晋安帝龙耀以薄国公夫人在皇后小薄氏去世时受了些刺激、皇太后薄氏心宽大度等等场面上的话,使得这场月月舒牌好戏,得以持续上演。
皇上都不管,哪个敢管,一起陪着看戏就是了。
温小婉还看过一次呢,薄国公夫人果然不负她多年悍名,哭嚎起来,非常人能比啊,她都要挑大拇指了。
温小婉最佩服的还是皇太后薄氏,在这般轰炸之中,竟然还没有被气死,这得是什么肚量。
后来,温小婉才知道,早在睿王龙麒被赐死的消息传到慈宁宫时,皇太后薄氏就精神失常、老年痴呆了。
别说薄国公夫人在慈宁宫外面又闹又嚎,就是在她眼前又闹又嚎,她也只会以为那是在给她儿子的哭丧。
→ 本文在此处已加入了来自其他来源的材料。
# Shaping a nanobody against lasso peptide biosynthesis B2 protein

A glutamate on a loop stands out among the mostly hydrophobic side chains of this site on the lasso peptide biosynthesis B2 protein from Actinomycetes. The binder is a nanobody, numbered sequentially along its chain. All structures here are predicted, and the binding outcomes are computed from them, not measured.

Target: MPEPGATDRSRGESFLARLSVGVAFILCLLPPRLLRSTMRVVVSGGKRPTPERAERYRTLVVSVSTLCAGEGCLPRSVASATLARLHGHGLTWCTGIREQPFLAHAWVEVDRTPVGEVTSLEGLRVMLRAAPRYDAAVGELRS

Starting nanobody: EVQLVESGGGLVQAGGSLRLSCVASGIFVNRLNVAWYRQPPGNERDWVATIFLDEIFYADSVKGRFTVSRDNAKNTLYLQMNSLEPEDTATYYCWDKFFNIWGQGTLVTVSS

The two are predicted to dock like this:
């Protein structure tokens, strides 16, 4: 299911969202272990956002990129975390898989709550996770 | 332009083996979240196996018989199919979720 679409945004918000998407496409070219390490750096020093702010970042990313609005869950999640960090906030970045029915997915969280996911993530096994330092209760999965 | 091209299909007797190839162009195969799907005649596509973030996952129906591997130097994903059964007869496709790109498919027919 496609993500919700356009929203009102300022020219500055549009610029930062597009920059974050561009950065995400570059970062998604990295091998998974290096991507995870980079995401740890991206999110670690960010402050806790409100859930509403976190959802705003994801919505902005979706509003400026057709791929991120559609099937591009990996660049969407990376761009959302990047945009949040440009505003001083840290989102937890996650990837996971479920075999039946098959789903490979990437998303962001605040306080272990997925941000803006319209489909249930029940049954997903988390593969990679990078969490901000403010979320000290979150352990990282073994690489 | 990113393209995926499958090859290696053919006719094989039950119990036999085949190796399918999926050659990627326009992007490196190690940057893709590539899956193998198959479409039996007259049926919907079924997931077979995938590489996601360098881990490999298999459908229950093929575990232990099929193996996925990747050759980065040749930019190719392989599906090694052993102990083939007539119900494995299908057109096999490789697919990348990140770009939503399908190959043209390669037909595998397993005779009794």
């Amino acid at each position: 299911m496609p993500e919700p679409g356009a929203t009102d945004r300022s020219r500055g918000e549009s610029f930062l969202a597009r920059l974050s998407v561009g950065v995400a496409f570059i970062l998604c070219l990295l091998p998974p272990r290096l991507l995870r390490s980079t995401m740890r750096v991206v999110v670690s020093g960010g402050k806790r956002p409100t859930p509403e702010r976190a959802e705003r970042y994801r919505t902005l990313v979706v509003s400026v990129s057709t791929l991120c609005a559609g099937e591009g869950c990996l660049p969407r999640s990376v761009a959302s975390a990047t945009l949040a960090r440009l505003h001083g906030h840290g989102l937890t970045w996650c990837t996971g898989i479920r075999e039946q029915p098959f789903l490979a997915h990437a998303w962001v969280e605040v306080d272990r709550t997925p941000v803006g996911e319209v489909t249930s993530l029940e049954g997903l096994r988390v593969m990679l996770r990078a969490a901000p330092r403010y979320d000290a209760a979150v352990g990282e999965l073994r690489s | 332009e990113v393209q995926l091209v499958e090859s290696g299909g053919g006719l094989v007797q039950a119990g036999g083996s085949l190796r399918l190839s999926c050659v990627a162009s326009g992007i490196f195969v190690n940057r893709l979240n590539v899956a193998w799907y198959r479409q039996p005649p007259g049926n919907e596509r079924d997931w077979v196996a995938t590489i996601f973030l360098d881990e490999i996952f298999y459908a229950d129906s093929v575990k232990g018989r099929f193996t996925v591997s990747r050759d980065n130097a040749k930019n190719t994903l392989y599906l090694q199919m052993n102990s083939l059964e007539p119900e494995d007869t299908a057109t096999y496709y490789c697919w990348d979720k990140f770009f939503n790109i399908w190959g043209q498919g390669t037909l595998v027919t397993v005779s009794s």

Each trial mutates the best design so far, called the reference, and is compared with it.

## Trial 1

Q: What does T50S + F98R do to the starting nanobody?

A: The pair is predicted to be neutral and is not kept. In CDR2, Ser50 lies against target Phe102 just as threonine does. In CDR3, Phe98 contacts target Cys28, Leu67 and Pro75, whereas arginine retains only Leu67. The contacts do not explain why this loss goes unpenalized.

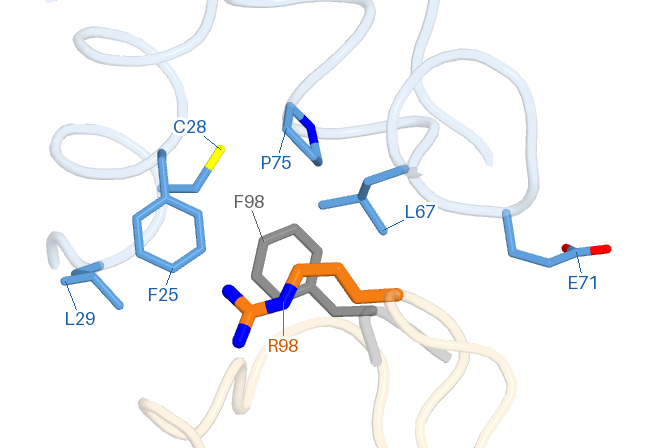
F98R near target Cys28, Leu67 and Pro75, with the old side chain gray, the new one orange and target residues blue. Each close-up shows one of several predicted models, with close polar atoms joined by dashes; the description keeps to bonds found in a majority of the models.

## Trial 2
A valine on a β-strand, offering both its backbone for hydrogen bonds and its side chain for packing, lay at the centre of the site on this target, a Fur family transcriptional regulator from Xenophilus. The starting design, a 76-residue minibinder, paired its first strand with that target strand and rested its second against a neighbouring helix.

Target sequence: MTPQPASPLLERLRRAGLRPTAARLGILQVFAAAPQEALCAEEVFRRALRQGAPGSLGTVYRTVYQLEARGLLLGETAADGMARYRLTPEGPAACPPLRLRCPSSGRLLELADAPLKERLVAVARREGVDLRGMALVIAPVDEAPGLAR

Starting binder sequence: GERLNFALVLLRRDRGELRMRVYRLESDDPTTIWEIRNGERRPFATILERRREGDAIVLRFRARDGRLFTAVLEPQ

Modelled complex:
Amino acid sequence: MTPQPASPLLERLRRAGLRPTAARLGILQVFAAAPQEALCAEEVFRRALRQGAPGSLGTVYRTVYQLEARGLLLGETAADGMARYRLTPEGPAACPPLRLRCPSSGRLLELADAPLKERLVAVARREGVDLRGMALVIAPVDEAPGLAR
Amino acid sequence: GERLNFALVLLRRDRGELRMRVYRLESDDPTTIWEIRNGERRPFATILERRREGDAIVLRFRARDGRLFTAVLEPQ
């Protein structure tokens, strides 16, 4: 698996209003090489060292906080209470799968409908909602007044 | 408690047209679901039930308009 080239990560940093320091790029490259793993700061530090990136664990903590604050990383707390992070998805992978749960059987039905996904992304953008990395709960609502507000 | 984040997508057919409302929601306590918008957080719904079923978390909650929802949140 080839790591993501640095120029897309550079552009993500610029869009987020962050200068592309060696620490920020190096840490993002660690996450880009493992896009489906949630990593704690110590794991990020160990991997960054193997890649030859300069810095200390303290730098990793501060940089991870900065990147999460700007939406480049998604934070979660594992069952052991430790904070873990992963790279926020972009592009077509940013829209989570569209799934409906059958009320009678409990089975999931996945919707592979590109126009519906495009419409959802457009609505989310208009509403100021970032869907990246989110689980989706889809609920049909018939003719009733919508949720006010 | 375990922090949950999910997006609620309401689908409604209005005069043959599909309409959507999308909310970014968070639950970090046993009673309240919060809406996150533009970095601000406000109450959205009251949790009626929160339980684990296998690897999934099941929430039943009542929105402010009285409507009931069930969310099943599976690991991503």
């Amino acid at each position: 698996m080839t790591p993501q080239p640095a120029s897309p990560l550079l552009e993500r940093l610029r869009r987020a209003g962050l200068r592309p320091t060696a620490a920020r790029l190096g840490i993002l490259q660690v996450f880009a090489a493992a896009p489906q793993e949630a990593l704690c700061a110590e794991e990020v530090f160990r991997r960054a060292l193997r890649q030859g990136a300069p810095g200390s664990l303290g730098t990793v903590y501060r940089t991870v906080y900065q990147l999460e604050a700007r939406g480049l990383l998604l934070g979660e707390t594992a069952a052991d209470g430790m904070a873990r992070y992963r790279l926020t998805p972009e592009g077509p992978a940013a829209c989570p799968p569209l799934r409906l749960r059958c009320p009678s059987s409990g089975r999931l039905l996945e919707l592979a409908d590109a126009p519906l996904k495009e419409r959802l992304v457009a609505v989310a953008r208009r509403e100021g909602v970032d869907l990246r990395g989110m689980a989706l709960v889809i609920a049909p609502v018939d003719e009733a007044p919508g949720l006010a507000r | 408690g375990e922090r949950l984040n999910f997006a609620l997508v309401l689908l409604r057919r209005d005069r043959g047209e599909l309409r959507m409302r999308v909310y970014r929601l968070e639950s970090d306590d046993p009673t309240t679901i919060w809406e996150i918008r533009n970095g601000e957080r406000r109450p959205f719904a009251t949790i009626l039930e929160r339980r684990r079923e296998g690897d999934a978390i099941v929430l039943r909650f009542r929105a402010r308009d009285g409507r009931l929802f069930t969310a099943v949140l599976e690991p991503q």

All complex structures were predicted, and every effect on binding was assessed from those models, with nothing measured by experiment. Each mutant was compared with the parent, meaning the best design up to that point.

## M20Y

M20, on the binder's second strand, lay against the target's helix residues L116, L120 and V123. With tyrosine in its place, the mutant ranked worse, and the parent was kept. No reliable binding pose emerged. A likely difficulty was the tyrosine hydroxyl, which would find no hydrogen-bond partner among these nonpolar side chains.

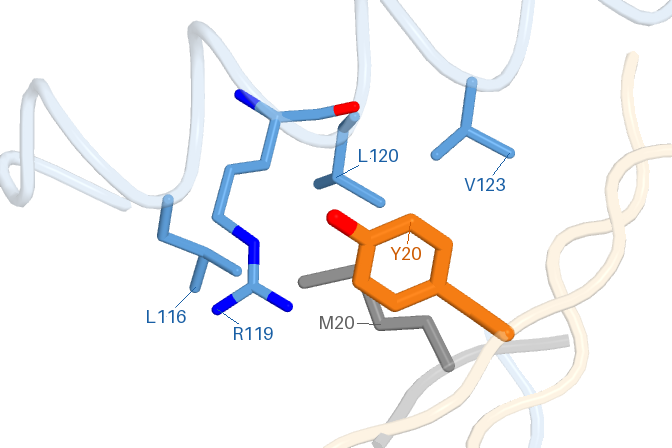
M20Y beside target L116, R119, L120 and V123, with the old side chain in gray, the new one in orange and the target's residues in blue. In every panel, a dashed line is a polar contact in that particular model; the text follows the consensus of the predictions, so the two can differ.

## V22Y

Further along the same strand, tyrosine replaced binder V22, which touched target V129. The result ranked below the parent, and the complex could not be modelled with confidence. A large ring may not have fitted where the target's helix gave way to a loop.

这么一想,就很无趣了,早知如此何必当初,好比皇太后薄氏,好比……开光大师。
“龙骏嘴里没个实话,他说他亲眼看到开光大师跳崖了,派了三千兵士去崖下面搜,又搜不到开光大师个毛,活要见人死要见尸嘛,他什么也没搜到,还草草收兵,这到底是什么意思啊!”
这个疑惑折磨温小婉一年了,追根刨底真不是什么好习惯,但放到谁看了一半儿的福尔摩丝,不把尾巴追完,都会受不了吧。
“谁知道呢,许生许死,对于他来讲,没有区别,”
聂谨言这话说得比龙骏的做法,还令人百思不得解呢,温小婉又一次颓了。
等着第二天,温小婉和莫绯漾念叨这些时,莫绯漾的脸色愠愠不变,过了好久才说:“你只当他已经死了!”
至少在他们心里,已如死了一般。
经历这一场生死大劫,莫绯漾早就看清了一切,也看轻了一切,人生不过短短数十年,干嘛要纠结过去的痛苦,还是好好地向前看,好好生活吧。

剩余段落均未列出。